原告は自民党区議団の悪意による政務活動費の不適切な支出を主張していたため、それに騙された荒川区幹部職員はシンプルに被害者だと主張しているだけかもしれない。
(皮肉的だが決して嫌味ではないこの原告の痛快な手法を考えると、もっとストンと落ちる解釈があるような気もするが、分からない。

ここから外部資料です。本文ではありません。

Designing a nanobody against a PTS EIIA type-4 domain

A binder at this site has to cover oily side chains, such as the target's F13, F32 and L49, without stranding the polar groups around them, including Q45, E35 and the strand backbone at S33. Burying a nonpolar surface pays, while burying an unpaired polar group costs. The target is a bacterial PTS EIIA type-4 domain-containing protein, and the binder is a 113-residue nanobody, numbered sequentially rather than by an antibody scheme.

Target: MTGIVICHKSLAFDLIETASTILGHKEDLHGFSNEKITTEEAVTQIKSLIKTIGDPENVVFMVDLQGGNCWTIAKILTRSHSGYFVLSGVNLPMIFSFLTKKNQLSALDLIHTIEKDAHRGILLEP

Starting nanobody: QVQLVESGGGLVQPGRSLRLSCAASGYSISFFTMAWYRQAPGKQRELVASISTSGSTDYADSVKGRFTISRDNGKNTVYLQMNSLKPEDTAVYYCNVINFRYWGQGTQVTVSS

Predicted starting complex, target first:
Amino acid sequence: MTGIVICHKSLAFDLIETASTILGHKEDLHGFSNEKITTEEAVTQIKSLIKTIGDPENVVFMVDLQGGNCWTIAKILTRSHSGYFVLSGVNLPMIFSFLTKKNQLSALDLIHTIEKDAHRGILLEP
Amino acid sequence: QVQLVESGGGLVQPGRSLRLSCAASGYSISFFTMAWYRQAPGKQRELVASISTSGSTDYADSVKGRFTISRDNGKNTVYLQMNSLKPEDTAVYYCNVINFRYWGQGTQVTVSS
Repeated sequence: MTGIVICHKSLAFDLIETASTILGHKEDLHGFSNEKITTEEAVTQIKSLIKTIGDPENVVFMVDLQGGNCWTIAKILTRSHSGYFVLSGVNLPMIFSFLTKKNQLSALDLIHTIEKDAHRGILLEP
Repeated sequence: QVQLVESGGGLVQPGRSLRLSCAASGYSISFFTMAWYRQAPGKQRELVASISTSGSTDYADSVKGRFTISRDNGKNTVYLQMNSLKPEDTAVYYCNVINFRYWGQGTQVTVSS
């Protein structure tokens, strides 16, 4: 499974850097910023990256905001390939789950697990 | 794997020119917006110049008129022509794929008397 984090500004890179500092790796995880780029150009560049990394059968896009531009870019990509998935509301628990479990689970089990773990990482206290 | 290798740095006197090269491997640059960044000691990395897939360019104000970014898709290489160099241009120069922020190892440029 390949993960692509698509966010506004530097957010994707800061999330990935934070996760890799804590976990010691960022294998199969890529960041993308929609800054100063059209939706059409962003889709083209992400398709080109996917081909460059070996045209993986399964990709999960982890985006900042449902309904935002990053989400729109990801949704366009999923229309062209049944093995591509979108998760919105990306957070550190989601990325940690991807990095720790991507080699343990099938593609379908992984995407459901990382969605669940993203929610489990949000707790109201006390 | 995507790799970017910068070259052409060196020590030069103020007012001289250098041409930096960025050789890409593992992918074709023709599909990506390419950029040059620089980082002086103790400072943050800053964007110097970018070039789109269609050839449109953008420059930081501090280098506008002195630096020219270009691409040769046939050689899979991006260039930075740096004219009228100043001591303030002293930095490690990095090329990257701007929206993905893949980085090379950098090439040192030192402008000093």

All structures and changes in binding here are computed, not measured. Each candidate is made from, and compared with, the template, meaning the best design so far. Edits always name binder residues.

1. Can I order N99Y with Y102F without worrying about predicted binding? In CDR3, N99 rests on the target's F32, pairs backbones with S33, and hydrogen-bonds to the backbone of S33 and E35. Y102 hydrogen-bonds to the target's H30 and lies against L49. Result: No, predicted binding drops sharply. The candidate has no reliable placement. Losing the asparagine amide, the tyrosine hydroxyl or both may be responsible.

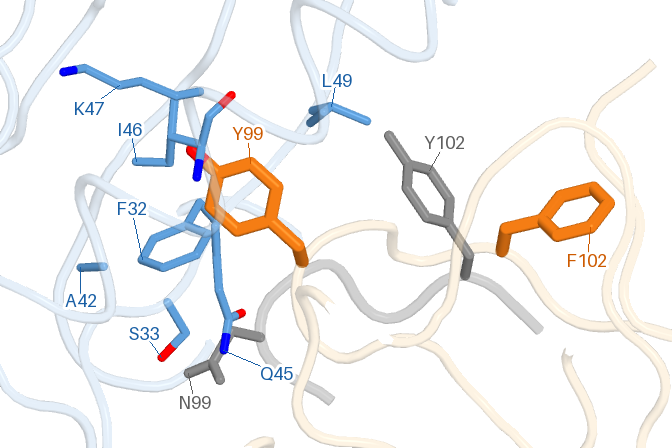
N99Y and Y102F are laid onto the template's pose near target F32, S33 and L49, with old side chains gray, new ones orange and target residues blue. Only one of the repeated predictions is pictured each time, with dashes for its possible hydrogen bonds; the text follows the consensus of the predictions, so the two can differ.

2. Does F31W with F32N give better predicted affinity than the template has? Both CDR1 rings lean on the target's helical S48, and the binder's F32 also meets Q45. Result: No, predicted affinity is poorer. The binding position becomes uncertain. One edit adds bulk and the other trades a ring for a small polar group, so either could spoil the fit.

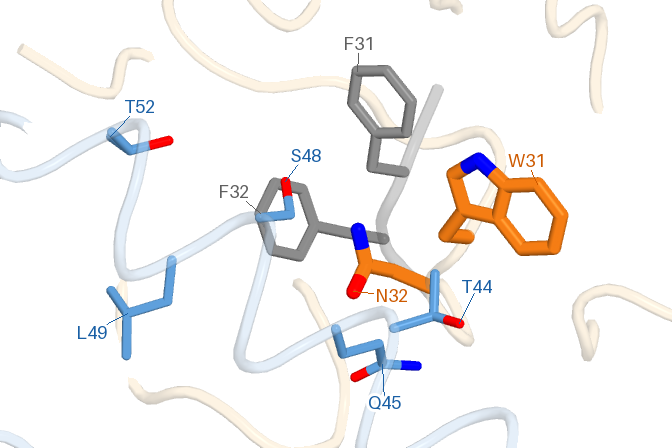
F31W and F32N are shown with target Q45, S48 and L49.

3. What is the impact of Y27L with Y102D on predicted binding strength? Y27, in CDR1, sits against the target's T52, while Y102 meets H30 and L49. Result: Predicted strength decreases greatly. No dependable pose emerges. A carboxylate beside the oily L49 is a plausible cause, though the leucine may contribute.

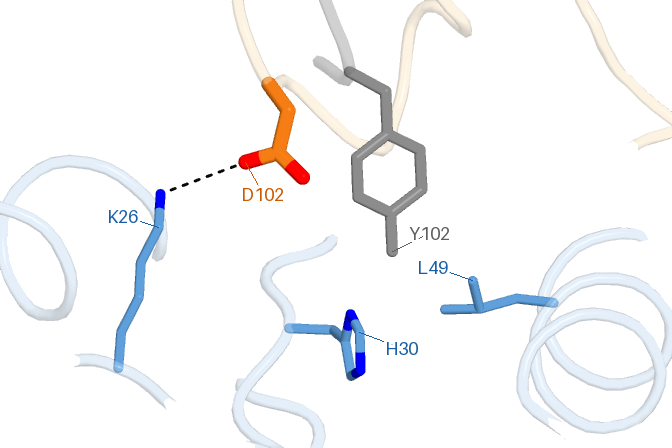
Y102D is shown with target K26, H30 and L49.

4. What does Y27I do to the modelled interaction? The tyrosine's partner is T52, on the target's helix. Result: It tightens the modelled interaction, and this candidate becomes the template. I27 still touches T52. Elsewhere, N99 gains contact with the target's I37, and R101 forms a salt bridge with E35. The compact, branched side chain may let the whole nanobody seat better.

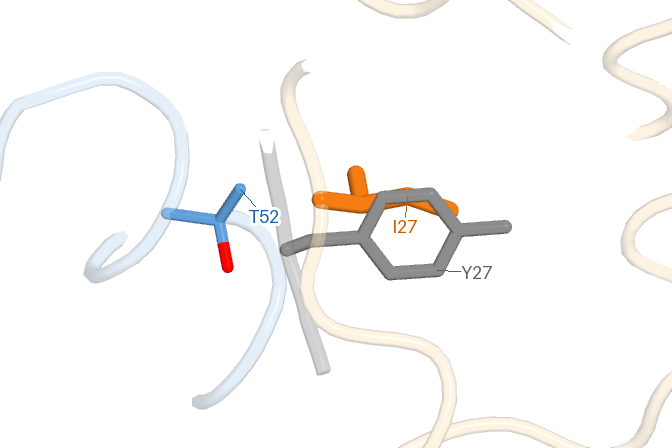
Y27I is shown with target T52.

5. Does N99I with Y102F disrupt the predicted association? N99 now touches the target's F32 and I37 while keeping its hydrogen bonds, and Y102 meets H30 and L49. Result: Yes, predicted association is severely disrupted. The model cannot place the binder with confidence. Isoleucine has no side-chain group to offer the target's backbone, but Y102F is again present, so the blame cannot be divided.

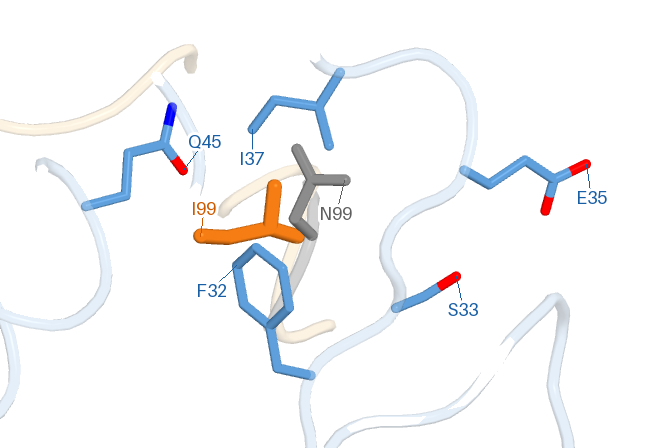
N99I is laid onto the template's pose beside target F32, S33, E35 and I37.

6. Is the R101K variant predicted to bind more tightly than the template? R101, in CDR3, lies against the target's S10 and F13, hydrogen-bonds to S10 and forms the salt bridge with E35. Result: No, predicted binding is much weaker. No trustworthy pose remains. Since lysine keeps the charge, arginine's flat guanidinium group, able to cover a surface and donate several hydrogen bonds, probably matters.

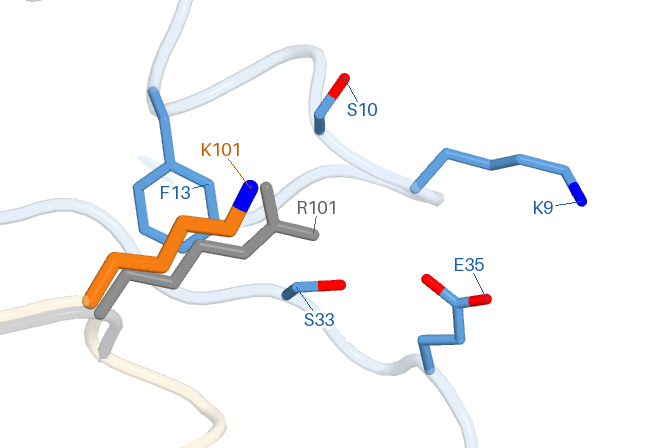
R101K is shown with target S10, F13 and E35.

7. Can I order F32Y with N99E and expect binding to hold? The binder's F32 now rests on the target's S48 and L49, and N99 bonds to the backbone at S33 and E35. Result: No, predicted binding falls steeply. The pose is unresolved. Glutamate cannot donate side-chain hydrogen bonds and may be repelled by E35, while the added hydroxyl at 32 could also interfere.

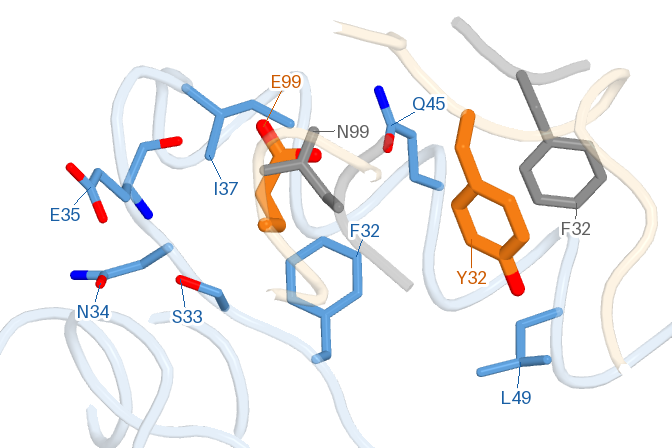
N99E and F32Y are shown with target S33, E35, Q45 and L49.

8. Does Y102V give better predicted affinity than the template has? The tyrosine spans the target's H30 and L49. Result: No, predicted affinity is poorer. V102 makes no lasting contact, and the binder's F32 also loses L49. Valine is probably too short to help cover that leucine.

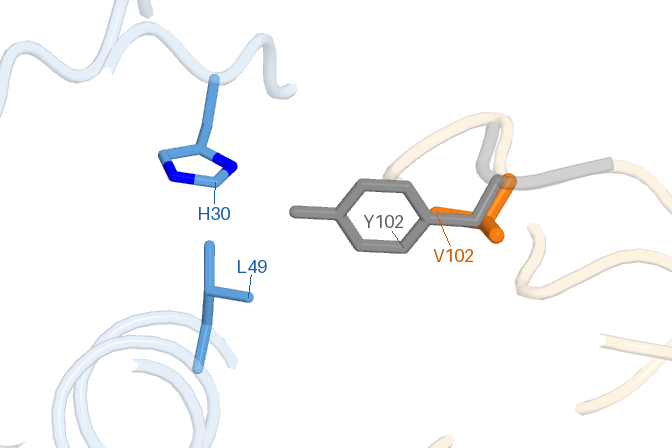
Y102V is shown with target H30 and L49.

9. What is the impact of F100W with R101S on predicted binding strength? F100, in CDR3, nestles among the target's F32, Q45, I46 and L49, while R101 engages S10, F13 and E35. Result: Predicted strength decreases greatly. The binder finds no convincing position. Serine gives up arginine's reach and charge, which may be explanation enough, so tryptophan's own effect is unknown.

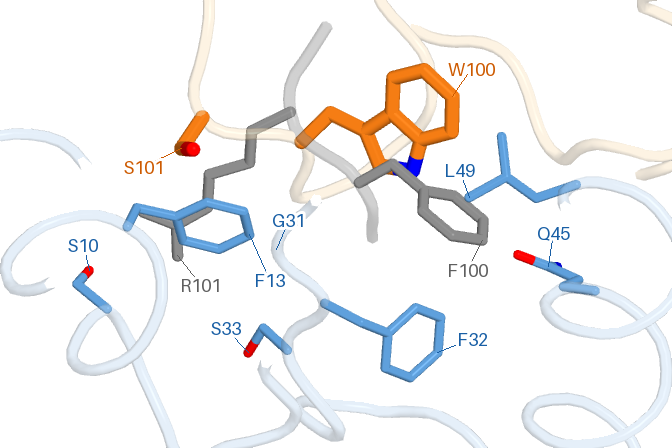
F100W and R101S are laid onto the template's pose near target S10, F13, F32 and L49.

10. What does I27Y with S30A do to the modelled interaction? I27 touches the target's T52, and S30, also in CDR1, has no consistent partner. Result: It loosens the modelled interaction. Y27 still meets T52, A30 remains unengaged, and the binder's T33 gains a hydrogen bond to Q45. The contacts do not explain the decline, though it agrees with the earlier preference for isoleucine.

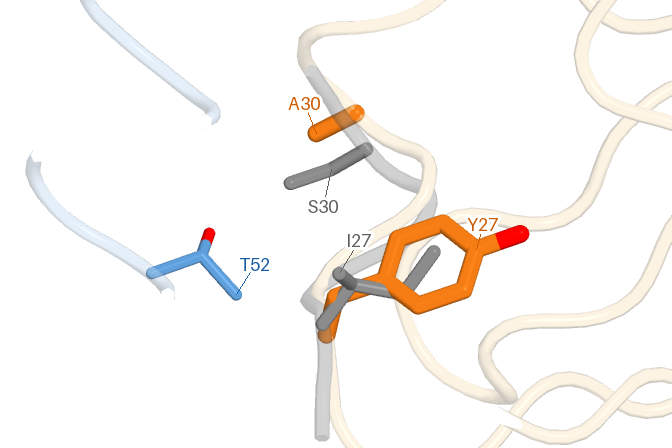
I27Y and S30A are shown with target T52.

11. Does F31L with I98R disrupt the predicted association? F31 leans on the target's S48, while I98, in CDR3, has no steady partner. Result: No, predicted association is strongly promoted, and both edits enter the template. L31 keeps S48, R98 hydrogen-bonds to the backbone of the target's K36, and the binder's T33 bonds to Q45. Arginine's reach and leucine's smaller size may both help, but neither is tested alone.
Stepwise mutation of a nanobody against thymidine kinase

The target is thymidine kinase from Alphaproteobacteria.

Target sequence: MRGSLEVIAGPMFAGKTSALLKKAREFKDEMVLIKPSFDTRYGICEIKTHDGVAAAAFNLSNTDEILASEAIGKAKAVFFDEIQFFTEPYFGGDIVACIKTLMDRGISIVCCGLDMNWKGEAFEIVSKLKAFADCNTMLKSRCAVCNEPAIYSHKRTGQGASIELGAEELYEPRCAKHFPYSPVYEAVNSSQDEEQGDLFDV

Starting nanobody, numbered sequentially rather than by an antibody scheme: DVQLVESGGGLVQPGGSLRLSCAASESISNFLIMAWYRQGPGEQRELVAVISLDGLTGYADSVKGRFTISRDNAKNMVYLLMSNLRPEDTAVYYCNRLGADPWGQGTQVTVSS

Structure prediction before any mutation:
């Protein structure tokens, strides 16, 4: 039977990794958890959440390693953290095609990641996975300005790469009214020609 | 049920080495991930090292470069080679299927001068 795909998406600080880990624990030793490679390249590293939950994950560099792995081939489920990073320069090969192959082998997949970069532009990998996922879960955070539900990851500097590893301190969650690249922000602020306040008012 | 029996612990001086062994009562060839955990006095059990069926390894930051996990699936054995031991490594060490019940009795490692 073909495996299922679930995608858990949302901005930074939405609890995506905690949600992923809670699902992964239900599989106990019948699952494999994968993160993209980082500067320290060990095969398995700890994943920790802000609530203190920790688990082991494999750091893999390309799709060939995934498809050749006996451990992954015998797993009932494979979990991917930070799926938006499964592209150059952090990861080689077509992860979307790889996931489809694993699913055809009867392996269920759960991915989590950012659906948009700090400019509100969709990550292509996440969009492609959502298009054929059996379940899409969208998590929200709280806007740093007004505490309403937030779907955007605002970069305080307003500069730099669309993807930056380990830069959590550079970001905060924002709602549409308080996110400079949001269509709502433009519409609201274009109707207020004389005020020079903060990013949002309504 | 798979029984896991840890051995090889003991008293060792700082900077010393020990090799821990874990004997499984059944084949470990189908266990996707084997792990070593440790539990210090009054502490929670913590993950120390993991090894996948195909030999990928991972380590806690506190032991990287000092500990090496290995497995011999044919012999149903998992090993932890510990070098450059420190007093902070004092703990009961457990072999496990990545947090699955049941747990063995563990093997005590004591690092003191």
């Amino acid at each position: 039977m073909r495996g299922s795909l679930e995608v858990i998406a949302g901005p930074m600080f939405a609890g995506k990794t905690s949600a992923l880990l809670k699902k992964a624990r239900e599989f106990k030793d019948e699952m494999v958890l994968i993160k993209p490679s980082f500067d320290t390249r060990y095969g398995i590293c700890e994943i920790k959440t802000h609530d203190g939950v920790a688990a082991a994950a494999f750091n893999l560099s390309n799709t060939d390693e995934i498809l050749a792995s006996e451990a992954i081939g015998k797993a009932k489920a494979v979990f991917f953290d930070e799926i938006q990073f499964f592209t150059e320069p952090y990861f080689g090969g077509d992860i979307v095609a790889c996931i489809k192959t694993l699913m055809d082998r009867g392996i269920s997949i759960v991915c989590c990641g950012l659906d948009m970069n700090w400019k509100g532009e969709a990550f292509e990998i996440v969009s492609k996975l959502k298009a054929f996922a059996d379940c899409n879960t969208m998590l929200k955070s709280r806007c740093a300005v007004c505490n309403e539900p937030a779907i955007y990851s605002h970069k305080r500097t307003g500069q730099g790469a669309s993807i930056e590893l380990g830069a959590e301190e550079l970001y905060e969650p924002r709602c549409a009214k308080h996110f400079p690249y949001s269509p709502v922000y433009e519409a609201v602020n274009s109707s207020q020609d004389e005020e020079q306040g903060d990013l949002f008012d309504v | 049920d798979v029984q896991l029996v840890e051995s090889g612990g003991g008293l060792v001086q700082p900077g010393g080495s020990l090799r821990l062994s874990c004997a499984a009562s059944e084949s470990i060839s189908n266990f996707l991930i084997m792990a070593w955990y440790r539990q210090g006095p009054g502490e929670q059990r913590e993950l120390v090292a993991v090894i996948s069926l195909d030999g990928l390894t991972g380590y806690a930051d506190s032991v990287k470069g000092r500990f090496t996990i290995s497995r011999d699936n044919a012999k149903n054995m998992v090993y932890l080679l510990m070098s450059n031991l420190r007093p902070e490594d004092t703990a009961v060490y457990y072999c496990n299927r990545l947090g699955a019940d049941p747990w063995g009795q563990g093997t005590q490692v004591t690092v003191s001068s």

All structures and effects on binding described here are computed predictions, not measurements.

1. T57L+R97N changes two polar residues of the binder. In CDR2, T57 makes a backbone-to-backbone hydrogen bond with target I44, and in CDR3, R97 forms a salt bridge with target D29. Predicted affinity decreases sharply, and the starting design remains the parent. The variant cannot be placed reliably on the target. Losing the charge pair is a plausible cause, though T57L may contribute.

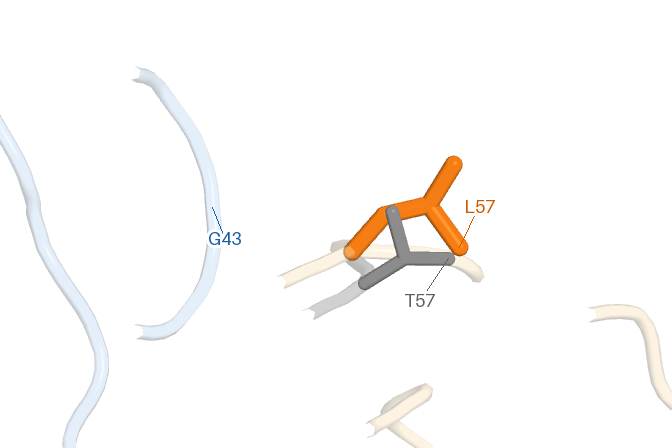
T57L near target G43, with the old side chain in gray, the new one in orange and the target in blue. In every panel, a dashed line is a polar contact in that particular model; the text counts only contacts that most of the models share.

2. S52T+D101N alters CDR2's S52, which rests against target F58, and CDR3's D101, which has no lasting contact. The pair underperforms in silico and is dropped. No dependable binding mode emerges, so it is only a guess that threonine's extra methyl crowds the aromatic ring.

)
執行機関と議決機関・区役所職員と区議会議員
この記事の流れで書くと、特定の個人や団体への攻撃と捉えられかねないので、また改めて書きたいと思うのだが、触りだけ予告という形で書いておきたい。
私は私自身の政策の大枠の一つに「議会・行政のあり方をデザイン」を掲げており、その中に「議会改革の推進」がある。
これは、強力な執行機関に対して、両輪としてバランスを取り得るような議決機関のあり方に対する問題提起だ。
その中には、
- 各種会議で行政の専門家として区議会議員の質問に答弁する理事者(荒川区幹部職員)
- 理事者に適切に質問し議論できる区議会議員
この2者の適切な緊張関係も含まれる。
ちなみに、政務活動費とは、区議会議員が区民を代表して、専門家である理事者に鋭い質問をぶつけ、丁々発止の議論ができるようになるための調査や研修に費やされる費用のことだ。
ちなみにちなみに、議員のこの調査を手助けする議会事務局は、一方で政務調査費の報告を受け付ける機関でもあったりするのだが、そもそも事務局員は区役所職員であり、この事務局の立ち位置も不明瞭な部分が多い。
議会改革については、また改めて書いてみたい。